- Born: Jennifer Mary Rankin 28 November 1941 Chatswood, New South Wales, Australia
- Died: 8 December 1979 (aged 38) Melbourne, Victoria, Australia
- Occupations: Poet and playwright

= Jennifer Rankin =

Australian poet and playwright

Jennifer Rankin (born Jennifer Mary Haynes) (28 November 1941 – 8 December 1979) was an Australian poet and playwright.

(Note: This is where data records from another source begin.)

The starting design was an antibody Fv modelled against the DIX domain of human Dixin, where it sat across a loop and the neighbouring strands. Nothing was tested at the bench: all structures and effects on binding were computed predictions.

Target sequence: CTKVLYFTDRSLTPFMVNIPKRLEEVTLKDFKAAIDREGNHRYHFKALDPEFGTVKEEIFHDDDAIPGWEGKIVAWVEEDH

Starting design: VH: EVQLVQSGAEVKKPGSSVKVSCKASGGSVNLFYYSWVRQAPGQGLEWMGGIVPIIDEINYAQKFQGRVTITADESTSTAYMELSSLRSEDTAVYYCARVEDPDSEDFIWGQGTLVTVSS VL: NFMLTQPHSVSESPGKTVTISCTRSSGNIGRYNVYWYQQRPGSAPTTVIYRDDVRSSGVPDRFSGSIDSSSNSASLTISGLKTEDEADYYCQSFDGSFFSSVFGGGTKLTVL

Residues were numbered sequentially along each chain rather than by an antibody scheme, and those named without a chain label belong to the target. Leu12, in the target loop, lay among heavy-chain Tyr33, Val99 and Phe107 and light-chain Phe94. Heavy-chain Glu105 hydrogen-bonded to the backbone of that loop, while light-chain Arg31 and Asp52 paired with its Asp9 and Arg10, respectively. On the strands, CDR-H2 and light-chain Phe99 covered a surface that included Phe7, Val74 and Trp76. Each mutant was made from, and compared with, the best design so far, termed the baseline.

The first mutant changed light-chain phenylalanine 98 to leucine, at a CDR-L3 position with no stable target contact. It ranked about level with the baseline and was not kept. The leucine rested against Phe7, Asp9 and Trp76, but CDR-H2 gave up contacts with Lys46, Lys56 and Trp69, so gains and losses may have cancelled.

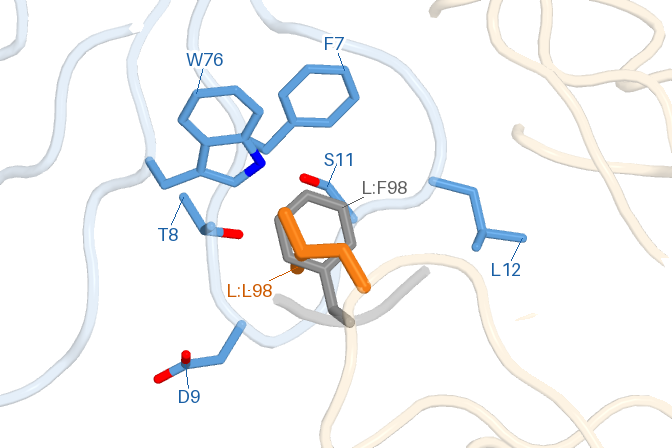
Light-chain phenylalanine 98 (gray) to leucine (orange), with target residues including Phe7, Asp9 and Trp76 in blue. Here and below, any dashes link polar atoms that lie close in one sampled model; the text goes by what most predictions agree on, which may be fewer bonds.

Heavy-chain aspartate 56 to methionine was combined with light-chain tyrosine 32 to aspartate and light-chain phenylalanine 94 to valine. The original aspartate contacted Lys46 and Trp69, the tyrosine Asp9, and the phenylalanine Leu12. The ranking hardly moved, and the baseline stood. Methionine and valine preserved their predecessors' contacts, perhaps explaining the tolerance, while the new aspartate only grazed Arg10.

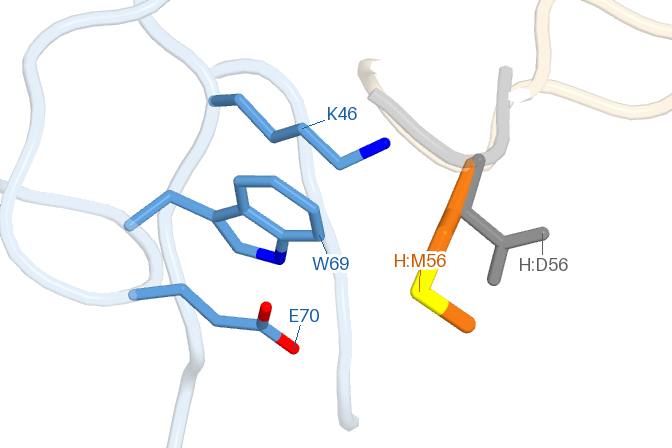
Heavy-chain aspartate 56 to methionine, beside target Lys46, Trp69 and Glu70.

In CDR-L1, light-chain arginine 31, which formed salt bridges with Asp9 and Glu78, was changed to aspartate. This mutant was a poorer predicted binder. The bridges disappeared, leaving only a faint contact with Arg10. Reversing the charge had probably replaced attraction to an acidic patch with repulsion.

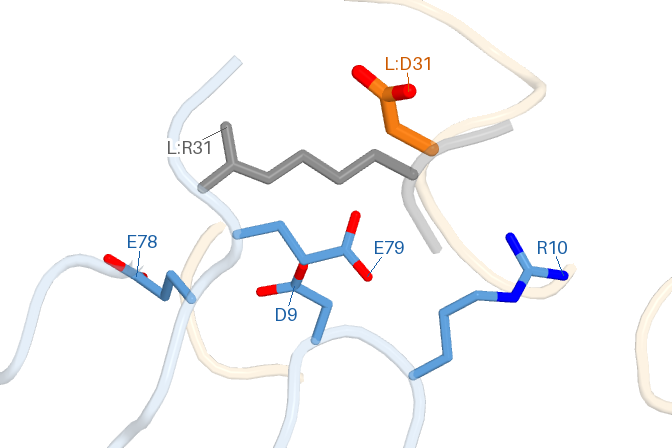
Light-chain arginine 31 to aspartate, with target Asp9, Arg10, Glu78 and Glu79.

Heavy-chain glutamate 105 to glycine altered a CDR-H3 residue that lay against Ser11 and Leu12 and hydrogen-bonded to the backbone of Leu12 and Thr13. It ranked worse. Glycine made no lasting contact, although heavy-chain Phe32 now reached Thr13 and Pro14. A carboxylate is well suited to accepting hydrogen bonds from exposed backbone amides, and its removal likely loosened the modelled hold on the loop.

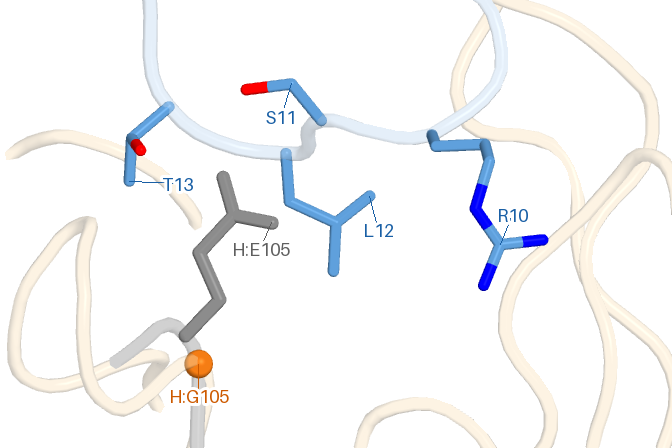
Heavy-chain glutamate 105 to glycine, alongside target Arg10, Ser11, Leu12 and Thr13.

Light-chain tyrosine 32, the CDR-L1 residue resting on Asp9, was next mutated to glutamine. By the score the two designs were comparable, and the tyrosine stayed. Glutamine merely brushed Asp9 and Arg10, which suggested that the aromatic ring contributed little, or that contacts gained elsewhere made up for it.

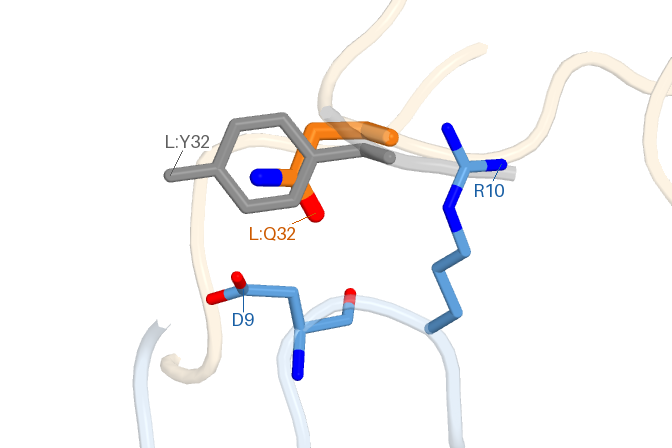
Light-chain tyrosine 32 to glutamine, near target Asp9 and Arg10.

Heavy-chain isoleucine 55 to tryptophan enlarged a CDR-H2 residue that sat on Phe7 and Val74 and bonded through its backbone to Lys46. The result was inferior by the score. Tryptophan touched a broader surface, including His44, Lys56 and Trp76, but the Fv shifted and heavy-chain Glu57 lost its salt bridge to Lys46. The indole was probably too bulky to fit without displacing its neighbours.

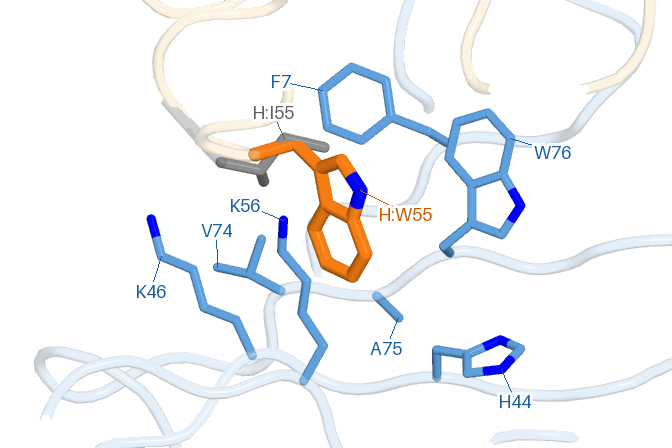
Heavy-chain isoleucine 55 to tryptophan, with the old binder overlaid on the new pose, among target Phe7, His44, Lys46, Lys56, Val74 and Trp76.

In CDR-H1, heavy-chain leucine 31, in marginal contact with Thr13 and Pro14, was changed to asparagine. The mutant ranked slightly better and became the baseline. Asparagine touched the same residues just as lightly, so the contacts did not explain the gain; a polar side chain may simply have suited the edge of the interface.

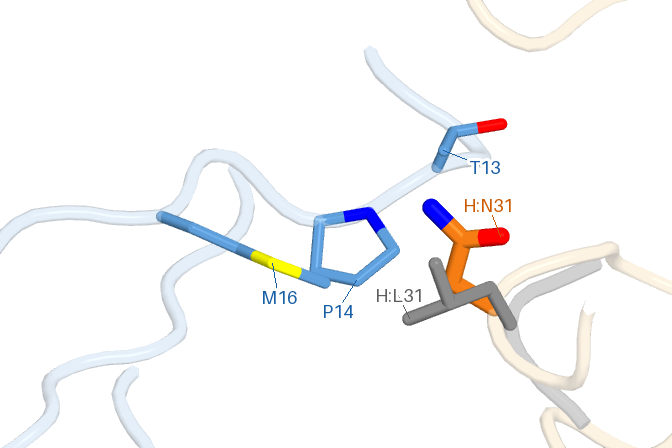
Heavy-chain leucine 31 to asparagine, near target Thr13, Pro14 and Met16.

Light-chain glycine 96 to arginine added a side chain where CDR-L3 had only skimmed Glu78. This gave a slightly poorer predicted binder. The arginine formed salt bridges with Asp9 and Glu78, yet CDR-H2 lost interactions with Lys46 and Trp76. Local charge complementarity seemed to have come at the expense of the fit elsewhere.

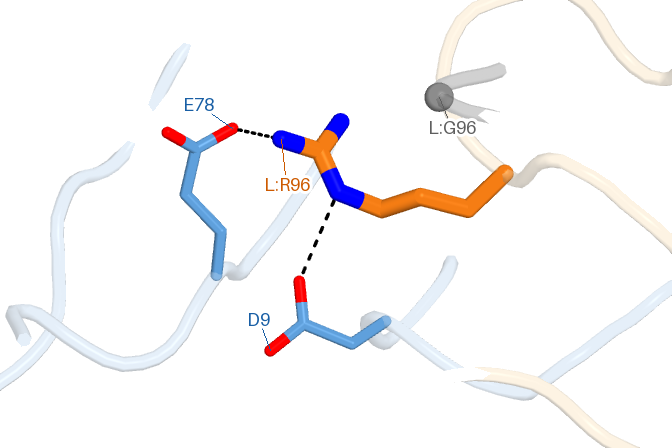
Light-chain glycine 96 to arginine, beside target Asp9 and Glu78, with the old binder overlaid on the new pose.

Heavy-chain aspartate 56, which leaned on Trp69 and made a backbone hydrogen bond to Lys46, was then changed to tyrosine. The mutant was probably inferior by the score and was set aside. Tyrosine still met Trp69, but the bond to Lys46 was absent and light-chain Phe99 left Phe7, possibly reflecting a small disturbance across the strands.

==Early life and education==
Jennifer Mary Haynes was born in Chatswood, New South Wales, on 28 November 1941. She grew up in Sydney and went to Ravenswood Methodist School. She then studied English and psychology at University of Sydney, graduating with a Bachelor of Arts in 1962. At university, she was affiliated with the Downtown Push, "a loose group of artists, bohemians, and libertarians which included Clive James and Germaine Greer". She later completed a Diploma of Education at UNE in 1968.

==Writing==
Her first surviving poems date from 1969; her first play, untitled, from 1973. Some of her plays (there are eight in all), were produced for stage and radio during her lifetime. She received an Australia Council Senior Literary Fellowship in 1978 and had two books of poems published. The first, Ritual Shift, was published in 1976. Her Collected Poems was edited posthumously by Judith Rodriguez and published in 1990.

==Works==
===Bibliography===
- Art Workshop (1974)
- Ritual Shift (1976)
- Earth Hold (1978)
- The Mud Hut (1979)
- Jennifer Rankin: Collected Poems. Ed. Judith Rodriguez (1990)

===Plays===
- Bees (1974)
- Razorback Mountain Journey (1976)
- Night Spaces
- Surfaces
- I Heard the Door Close
- A Steady Face
- Catwalk
- The Darling's Been Done

=== Recordings ===

- Oral history (1980)

==Personal life and legacy==
She was first married to John Roberts, having a son in 1965. After separating in 1966, she lived for a time with writer Frank Moorhouse. In 1969, she married painter David Rankin. She died in Melbourne from cancer on 8 November 1979. Her daughter with Rankin, Jessica, later became an artist. Jennifer Rankin Lane in Canberra is named in her honour.